For each line below that includes the word "MTDHPLDTKGLQCPLPVLRARKAIRAIAIGETLTVEATDPGARKDFPAFCEATGNRLLSVGEQDGILRFVIERTA", make a copy.

● **Dataset extract**
────────

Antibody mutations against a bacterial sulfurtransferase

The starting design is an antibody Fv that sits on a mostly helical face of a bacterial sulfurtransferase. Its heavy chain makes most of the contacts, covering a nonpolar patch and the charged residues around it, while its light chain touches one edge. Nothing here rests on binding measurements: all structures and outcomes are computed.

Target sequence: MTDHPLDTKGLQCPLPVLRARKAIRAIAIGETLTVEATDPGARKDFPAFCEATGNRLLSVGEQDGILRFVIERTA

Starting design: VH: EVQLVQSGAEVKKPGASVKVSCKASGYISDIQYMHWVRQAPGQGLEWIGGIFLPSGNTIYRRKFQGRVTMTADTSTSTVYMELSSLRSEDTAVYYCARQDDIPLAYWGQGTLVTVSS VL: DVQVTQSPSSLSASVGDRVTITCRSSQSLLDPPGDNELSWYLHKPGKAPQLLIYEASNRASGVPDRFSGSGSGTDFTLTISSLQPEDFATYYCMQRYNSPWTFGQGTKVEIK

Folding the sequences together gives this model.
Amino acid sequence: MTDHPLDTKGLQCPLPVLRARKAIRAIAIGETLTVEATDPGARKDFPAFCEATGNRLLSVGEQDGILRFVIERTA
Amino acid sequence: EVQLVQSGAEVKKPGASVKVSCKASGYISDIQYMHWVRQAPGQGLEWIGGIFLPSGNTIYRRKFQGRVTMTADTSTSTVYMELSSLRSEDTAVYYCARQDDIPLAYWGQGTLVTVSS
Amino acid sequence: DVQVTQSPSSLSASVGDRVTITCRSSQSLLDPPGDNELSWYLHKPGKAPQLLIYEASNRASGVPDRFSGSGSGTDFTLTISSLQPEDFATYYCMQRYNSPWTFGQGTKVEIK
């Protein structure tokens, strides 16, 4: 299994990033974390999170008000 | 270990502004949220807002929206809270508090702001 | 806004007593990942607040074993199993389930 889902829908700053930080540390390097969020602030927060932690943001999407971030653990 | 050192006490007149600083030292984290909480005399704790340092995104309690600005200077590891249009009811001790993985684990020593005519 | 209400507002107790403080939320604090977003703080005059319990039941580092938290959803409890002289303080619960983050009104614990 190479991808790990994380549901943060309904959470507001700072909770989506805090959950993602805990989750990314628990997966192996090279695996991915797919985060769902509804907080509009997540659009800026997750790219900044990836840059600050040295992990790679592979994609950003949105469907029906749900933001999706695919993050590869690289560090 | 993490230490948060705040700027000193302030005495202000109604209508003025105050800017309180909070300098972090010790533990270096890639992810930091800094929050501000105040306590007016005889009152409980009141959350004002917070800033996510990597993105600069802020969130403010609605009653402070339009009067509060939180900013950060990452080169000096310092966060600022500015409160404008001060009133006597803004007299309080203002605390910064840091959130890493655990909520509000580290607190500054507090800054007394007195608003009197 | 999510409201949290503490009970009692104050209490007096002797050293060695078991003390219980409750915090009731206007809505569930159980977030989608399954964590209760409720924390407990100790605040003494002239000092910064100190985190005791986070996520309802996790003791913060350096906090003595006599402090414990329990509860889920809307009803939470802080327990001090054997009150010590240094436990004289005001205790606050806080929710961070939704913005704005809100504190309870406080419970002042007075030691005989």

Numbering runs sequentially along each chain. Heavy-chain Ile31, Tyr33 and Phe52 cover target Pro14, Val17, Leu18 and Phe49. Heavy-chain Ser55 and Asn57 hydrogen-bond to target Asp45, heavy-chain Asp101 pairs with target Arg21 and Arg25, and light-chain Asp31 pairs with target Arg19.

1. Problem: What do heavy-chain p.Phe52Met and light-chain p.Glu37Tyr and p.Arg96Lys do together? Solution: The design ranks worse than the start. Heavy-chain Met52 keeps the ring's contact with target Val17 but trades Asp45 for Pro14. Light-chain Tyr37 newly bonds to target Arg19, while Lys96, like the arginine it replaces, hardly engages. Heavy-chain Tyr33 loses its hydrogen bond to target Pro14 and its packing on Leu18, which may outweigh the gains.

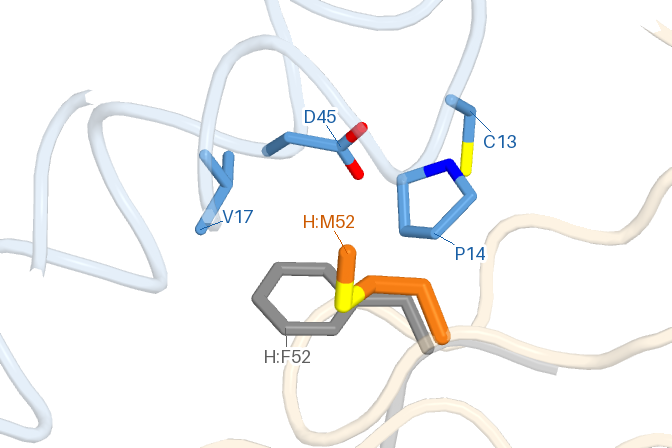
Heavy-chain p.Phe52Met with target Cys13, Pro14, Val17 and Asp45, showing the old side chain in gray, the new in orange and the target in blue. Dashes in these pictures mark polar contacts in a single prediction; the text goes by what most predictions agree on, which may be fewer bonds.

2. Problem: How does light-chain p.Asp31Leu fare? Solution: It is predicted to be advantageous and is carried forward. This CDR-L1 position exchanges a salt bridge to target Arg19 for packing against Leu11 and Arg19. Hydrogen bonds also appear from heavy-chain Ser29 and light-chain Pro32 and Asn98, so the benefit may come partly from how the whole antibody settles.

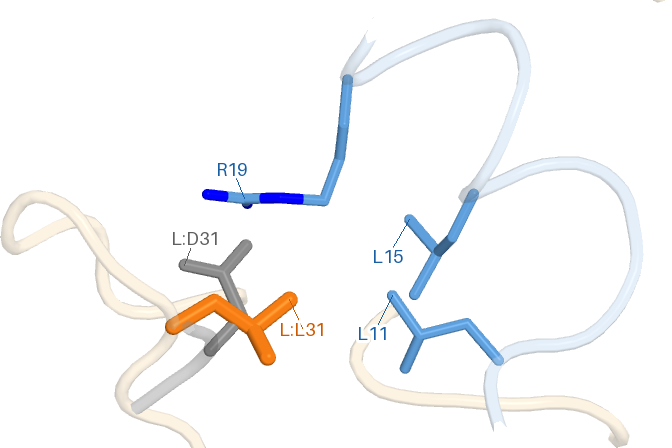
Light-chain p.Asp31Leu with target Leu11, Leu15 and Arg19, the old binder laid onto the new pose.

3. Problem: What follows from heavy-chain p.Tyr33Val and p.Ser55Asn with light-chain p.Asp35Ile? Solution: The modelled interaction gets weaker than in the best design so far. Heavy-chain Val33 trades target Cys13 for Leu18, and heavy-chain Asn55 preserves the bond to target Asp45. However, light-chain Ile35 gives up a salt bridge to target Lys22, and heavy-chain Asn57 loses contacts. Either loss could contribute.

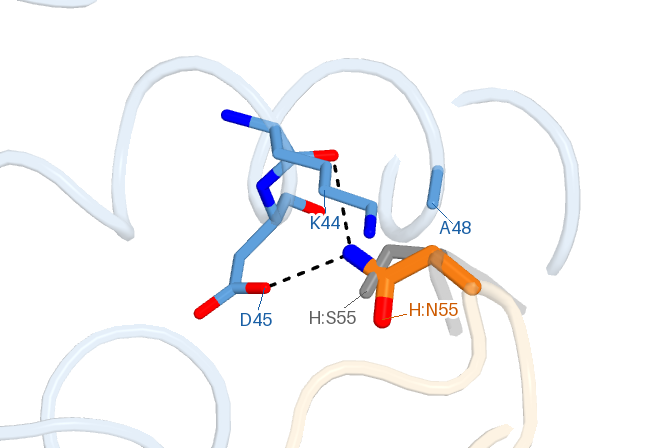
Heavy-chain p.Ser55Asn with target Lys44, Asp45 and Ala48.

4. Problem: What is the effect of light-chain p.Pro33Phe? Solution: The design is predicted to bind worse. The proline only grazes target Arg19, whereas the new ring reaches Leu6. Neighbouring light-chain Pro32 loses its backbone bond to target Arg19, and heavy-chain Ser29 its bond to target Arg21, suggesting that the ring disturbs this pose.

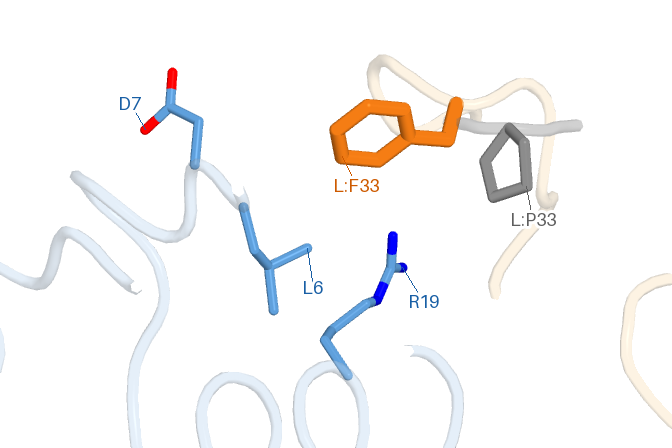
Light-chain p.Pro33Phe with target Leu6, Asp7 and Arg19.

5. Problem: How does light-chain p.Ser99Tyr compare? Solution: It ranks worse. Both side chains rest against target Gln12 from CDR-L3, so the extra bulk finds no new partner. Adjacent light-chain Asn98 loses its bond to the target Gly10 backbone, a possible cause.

────────

● **Result below**
Target sequence: MTDHPLDTKGLQCPLPVLRARKAIRAIAIGETLTVEATDPGARKDFPAFCEATGNRLLSVGEQDGILRFVIERTA
Amino acid sequence: MTDHPLDTKGLQCPLPVLRARKAIRAIAIGETLTVEATDPGARKDFPAFCEATGNRLLSVGEQDGILRFVIERTA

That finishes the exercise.